Yes, I have learned some wonderful lessons on this road back from betrayal.

Here are the big three:

1. Respond rather than react

One of the best decisions I made, early in the divorce process, was to treat negotiations as business agreements and relegate them to emails rather than phone calls. That way I can take my time and formulate a clear-headed answer on my timeline. Reacting equals losing power. Responding equals reclaiming power.

2. Have your facts straight

In the case of the China trip, I assumed that my son couldn’t be taken out of the country without my permission. But when I checked our parenting agreement, I saw that my former husband only needed written permission from me the first 24 months following the divorce. Wow. That shocked me, but there it was, in black and white. Gathering the facts gave me time to gather my thoughts enough to get clear about my objections and whether they were ones I had a right to make. As galling as it is to have to follow rules with a rule-breaker who broke your heart, do it anyway.

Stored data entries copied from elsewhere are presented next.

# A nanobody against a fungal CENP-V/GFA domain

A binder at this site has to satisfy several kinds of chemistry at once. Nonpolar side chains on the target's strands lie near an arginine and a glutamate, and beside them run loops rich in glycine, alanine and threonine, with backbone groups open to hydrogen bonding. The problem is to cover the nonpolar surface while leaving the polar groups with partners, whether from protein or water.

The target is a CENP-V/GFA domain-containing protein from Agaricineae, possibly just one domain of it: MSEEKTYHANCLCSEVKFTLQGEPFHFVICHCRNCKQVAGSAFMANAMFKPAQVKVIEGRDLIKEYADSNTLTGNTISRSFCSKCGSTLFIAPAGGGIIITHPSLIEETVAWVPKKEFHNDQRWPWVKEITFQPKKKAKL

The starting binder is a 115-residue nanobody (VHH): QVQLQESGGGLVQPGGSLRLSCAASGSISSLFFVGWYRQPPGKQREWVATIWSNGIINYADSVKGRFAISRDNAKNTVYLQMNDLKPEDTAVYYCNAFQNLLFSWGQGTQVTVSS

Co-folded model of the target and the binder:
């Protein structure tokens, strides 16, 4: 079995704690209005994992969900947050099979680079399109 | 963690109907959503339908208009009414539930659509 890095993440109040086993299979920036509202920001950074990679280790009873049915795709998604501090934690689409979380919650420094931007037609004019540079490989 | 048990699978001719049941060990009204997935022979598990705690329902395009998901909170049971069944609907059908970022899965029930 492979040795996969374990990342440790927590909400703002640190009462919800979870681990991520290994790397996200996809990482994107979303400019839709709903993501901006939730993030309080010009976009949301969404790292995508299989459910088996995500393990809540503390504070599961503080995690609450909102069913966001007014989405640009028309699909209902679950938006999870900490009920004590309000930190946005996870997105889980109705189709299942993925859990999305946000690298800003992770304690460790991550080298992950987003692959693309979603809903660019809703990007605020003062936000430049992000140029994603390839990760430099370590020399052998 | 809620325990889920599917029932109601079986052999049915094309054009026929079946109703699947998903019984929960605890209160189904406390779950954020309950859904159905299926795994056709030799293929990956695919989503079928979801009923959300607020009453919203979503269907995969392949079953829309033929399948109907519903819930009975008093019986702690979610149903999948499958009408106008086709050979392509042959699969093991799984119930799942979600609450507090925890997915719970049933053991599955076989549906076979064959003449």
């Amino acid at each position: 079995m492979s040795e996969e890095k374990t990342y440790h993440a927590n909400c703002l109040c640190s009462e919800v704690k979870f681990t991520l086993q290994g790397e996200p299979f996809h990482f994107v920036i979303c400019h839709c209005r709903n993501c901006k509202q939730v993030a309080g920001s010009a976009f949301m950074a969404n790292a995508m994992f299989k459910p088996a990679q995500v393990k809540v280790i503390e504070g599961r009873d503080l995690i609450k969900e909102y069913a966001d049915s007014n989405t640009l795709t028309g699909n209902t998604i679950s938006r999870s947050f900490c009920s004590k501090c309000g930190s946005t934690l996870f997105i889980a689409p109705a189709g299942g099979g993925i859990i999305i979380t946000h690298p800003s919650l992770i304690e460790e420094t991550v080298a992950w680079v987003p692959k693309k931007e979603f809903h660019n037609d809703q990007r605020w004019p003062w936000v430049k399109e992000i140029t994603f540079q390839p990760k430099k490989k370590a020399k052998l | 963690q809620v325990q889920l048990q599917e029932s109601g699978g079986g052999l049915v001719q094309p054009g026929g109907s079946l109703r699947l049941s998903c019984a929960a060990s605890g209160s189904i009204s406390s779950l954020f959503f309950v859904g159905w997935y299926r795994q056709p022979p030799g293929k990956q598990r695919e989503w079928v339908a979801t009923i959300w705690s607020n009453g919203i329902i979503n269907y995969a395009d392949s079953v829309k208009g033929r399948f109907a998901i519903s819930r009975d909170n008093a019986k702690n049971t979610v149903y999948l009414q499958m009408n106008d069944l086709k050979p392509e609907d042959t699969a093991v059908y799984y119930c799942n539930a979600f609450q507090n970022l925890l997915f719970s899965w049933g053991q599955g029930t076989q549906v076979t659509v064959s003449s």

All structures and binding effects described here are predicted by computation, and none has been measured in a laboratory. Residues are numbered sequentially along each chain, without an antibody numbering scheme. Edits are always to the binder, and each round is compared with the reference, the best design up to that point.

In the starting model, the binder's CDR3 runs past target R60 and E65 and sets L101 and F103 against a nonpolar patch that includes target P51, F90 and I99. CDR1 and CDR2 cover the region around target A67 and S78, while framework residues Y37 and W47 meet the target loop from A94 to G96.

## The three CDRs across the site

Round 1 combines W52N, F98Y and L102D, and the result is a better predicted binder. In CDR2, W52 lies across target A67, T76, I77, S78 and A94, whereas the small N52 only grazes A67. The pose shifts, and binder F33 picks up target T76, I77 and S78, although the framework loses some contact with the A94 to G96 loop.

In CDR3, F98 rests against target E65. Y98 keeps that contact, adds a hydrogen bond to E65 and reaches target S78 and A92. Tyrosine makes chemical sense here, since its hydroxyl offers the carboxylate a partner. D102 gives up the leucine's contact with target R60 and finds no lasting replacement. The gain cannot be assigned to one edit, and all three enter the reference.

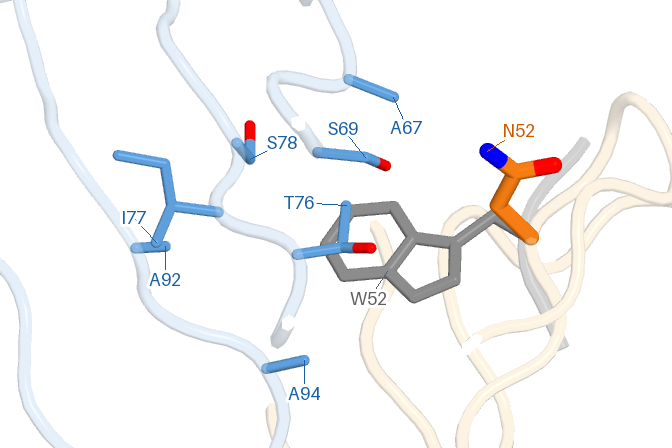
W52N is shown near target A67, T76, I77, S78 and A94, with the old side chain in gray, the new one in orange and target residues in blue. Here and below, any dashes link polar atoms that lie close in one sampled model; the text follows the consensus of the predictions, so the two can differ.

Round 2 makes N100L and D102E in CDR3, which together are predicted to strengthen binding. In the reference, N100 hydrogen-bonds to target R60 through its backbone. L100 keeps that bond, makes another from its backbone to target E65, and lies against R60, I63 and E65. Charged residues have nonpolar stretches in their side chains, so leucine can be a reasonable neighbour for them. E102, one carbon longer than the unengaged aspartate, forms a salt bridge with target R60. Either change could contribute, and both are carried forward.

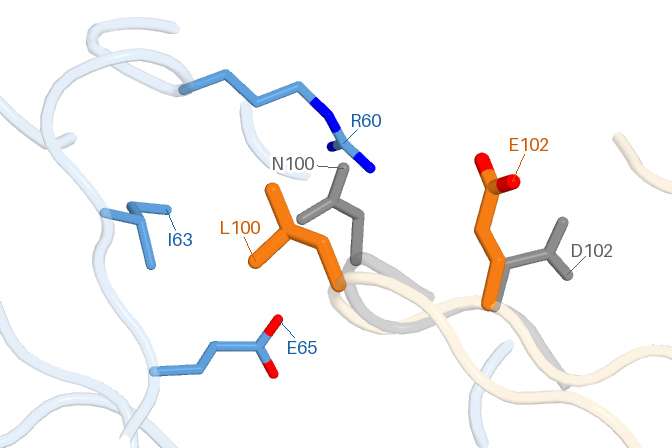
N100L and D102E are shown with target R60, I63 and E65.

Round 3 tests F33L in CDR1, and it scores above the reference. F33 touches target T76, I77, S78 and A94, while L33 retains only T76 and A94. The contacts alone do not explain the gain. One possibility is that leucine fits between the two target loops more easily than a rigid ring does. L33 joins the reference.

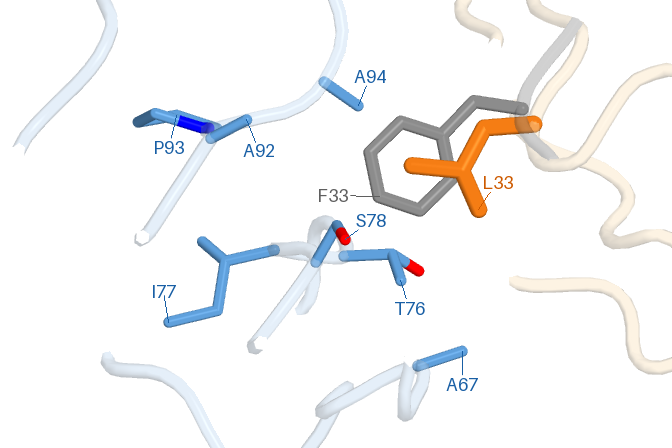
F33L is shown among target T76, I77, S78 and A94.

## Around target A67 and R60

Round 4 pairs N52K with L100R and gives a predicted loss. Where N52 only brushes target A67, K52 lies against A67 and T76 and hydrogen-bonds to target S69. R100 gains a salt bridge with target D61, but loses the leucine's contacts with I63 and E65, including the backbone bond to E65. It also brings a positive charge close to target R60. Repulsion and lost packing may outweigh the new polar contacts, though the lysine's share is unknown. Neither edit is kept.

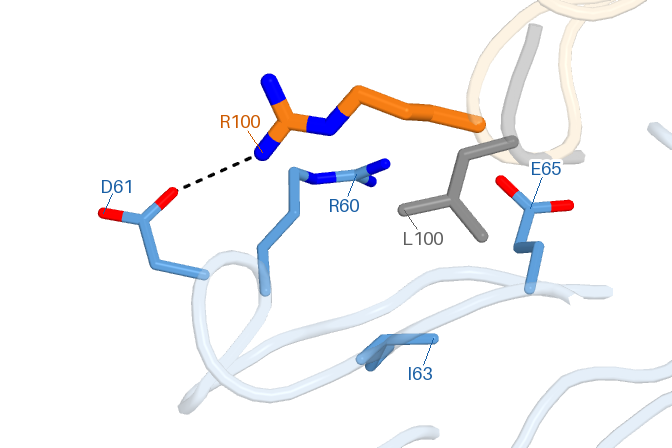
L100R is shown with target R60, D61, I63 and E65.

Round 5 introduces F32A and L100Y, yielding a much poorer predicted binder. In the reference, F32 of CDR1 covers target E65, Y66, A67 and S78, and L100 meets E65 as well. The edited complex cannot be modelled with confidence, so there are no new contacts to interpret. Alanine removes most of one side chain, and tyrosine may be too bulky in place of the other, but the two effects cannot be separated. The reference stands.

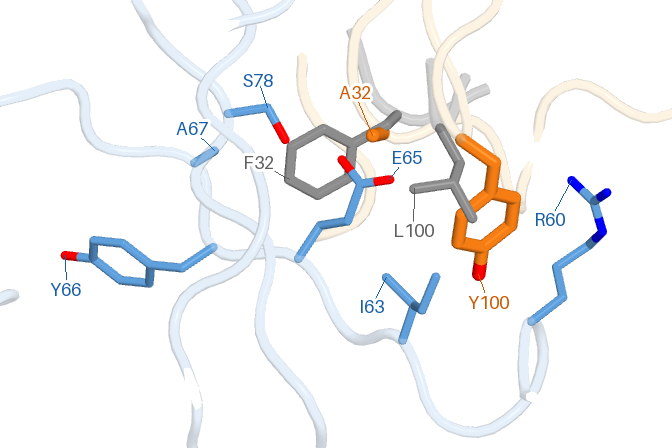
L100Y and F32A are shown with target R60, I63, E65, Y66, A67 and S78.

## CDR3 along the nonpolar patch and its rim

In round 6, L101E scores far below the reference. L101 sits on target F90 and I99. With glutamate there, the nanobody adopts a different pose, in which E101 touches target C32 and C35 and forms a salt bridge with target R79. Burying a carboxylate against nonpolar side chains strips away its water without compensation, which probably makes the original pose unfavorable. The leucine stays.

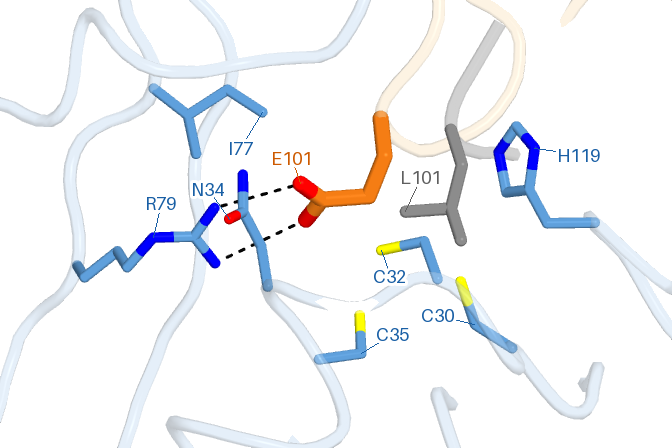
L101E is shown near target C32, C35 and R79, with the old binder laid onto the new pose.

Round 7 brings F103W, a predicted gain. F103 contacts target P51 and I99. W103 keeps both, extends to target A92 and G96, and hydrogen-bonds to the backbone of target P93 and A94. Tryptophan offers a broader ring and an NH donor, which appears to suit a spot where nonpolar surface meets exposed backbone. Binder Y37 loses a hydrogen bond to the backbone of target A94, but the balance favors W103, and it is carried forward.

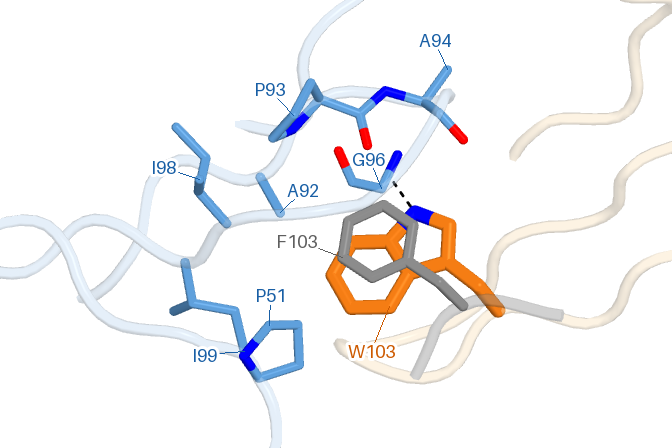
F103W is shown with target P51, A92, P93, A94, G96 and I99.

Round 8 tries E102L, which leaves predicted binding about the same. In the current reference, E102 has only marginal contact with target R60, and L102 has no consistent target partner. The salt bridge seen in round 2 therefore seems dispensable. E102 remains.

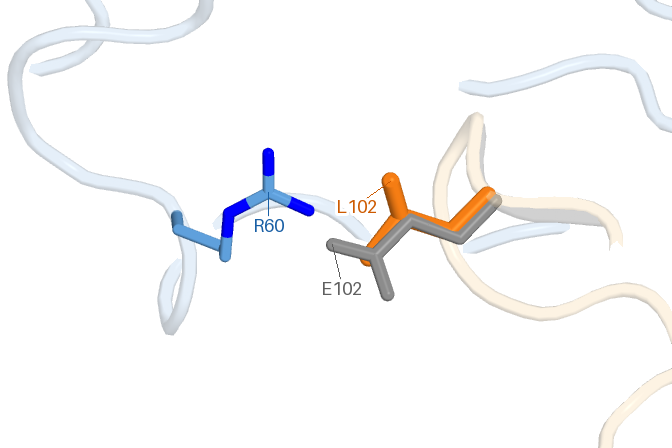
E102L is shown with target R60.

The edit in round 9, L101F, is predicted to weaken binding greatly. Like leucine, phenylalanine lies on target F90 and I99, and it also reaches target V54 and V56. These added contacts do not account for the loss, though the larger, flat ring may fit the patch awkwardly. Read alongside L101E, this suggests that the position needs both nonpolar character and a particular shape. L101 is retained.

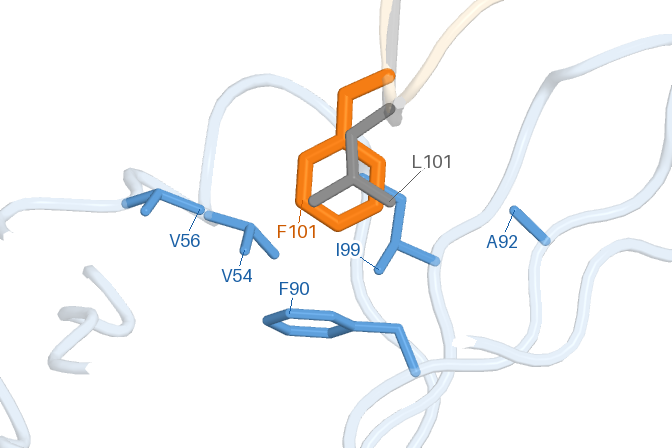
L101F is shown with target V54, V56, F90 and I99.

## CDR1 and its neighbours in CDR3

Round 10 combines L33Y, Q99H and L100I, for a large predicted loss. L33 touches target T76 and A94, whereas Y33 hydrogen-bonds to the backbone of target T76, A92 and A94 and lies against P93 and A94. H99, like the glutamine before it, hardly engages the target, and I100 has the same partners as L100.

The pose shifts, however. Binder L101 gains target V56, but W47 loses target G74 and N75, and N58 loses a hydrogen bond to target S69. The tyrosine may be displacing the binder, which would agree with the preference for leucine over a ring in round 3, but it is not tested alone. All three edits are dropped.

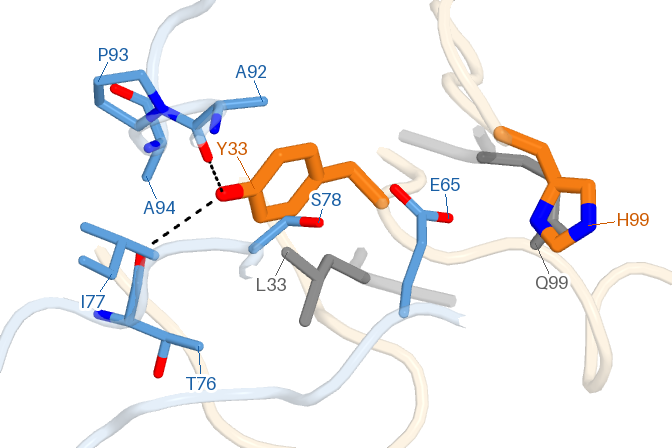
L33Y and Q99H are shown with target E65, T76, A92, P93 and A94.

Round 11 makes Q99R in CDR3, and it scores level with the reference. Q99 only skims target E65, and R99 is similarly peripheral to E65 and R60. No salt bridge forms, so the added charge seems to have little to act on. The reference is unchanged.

3. Come from a “well-fed” place

This is the juicy center, the meat inside the sandwich. Everything revolves around my ability to get quiet, tune into and take responsibility for my inner world. What are my motivations? Is this about me or my kids? Am I fighting for the sake of fighting? Am I settling an old score? Am I bored, lonely or craving drama? I need to look at whether I’m feeding myself what I need rather than entering into a “hungry” exchange with my former husband.

Of course life, in its perfection, always provides us with opportunities to practice these skills. I had another chance when our daughter turned 13 and her dad decided it was her turn for an extravagant trip — to Thailand. This time I was prepared.

My response? Don’t forget your sunscreen. Oh, and bring me back a Buddha.